Exercise instructions: From the entries below, copy every line holding the word "gained".

Data records:
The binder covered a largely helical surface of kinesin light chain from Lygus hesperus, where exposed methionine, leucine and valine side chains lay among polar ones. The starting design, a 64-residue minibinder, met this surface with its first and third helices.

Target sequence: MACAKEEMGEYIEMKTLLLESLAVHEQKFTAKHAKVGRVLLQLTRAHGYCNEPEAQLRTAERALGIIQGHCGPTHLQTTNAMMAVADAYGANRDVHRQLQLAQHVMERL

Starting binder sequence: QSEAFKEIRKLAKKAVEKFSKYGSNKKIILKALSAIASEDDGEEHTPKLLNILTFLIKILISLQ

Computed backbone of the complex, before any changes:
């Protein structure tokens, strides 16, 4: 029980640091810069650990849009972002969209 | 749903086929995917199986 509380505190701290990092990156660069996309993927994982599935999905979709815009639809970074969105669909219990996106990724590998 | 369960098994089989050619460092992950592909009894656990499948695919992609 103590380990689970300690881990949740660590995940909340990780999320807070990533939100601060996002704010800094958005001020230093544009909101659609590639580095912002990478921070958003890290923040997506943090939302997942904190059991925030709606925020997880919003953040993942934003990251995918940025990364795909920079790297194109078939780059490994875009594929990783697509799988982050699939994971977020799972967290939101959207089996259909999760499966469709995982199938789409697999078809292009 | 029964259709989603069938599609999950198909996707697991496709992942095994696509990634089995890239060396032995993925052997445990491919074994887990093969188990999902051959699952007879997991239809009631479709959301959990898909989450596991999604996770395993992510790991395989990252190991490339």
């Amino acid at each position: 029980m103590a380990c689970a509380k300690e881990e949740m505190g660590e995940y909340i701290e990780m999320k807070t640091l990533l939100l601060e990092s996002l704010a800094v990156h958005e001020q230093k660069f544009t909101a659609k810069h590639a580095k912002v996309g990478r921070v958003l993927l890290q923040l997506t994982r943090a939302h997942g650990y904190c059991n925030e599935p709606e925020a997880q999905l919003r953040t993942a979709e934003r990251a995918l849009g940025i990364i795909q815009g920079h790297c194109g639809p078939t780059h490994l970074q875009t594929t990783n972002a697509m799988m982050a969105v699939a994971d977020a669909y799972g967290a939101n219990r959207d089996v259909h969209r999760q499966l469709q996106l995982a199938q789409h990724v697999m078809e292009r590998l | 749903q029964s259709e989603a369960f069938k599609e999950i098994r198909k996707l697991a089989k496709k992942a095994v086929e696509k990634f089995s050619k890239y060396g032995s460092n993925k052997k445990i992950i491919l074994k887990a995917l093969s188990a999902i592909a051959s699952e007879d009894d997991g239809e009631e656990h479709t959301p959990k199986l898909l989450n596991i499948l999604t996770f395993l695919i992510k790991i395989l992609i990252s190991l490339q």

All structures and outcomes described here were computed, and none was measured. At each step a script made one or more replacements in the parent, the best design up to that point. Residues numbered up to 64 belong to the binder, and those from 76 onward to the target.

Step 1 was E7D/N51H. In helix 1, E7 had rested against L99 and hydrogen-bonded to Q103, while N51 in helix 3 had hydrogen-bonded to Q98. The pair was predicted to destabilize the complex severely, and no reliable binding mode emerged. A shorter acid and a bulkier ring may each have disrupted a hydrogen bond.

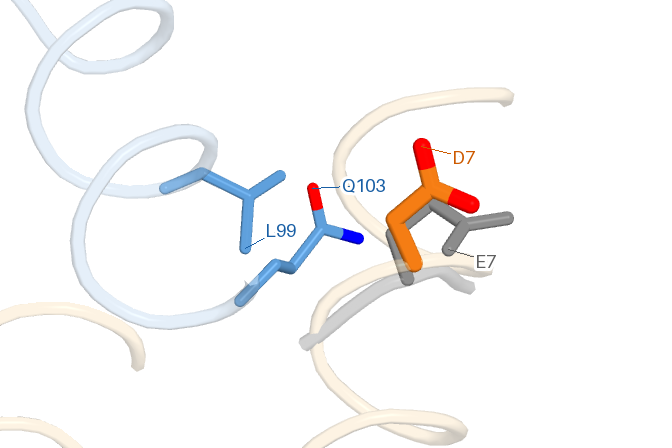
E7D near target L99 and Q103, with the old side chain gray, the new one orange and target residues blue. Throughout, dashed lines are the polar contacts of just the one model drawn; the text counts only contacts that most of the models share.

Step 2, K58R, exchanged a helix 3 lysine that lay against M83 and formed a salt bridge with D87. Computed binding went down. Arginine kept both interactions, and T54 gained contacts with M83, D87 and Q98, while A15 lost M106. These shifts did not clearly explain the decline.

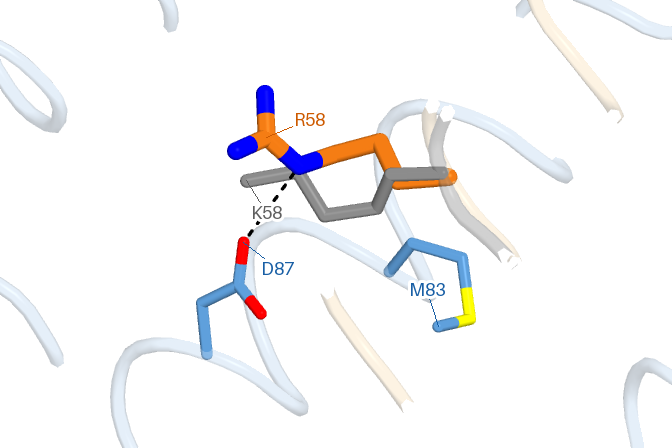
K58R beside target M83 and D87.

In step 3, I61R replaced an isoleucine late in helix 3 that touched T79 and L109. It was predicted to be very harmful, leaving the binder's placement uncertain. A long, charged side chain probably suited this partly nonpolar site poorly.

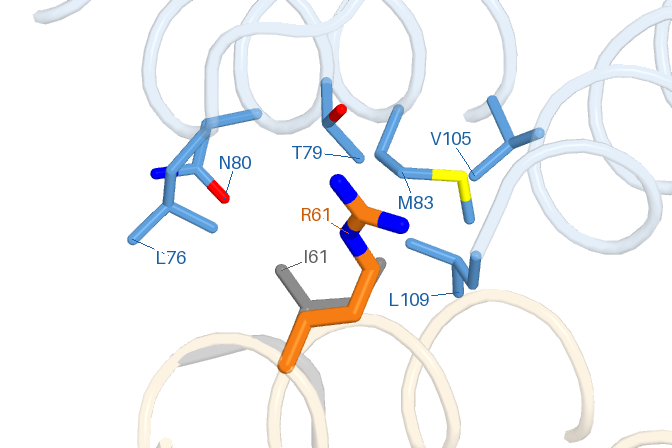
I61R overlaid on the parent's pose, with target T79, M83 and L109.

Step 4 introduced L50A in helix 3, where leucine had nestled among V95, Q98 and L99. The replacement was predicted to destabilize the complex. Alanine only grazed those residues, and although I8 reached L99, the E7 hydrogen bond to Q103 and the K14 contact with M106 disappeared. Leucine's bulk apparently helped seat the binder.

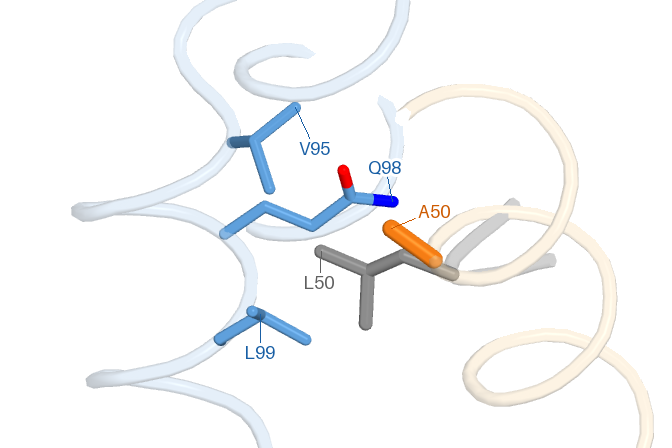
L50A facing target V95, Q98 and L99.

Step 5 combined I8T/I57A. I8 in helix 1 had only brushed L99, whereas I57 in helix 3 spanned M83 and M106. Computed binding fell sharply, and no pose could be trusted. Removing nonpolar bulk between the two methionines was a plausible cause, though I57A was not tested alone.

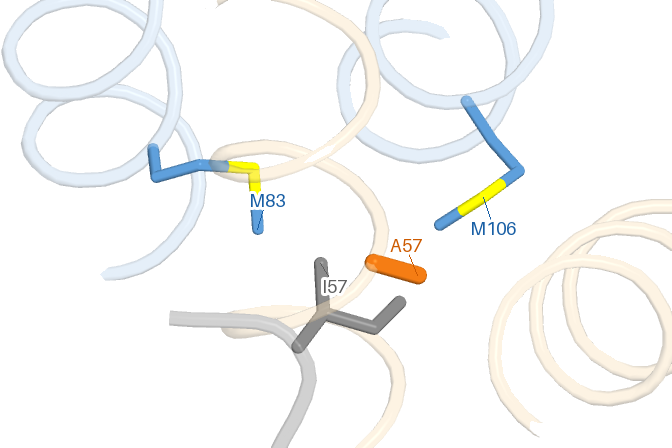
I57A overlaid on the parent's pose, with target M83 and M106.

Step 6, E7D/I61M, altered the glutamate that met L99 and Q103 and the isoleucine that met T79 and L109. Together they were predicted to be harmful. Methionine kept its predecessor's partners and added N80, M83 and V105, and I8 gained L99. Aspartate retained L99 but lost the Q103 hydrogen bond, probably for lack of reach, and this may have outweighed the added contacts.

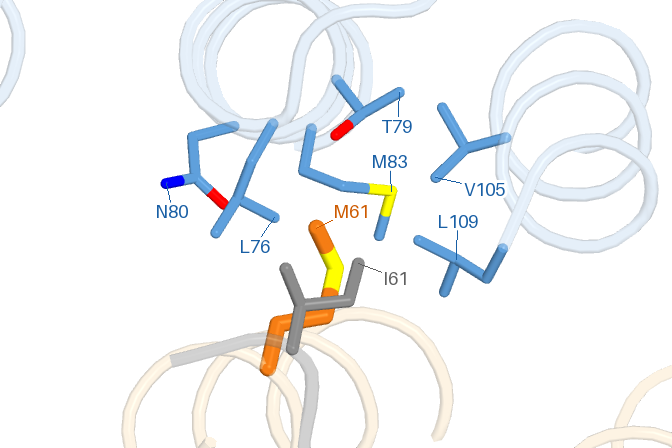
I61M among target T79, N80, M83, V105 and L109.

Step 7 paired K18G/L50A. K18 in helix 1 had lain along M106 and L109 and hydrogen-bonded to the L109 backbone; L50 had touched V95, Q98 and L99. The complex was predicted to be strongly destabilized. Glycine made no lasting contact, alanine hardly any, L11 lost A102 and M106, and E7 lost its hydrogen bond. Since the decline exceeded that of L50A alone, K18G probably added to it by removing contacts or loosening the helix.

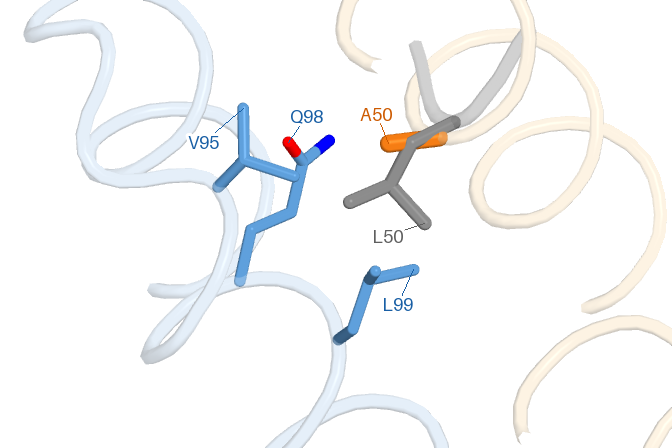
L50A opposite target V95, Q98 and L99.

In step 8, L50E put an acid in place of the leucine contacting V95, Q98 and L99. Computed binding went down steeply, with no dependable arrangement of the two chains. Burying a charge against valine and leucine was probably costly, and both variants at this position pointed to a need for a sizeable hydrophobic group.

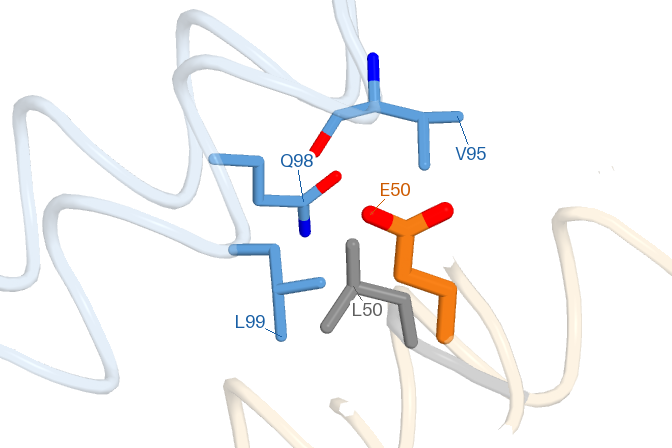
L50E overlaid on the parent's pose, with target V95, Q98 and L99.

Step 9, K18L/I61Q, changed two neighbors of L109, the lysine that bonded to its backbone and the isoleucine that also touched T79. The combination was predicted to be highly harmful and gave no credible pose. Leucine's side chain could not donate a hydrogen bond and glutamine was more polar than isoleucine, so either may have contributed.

Answer to this problem:
Step 2, K58R, exchanged a helix 3 lysine that lay against M83 and formed a salt bridge with D87. Computed binding went down. Arginine kept both interactions, and T54 gained contacts with M83, D87 and Q98, while A15 lost M106. These shifts did not clearly explain the decline.
Step 6, E7D/I61M, altered the glutamate that met L99 and Q103 and the isoleucine that met T79 and L109. Together they were predicted to be harmful. Methionine kept its predecessor's partners and added N80, M83 and V105, and I8 gained L99. Aspartate retained L99 but lost the Q103 hydrogen bond, probably for lack of reach, and this may have outweighed the added contacts.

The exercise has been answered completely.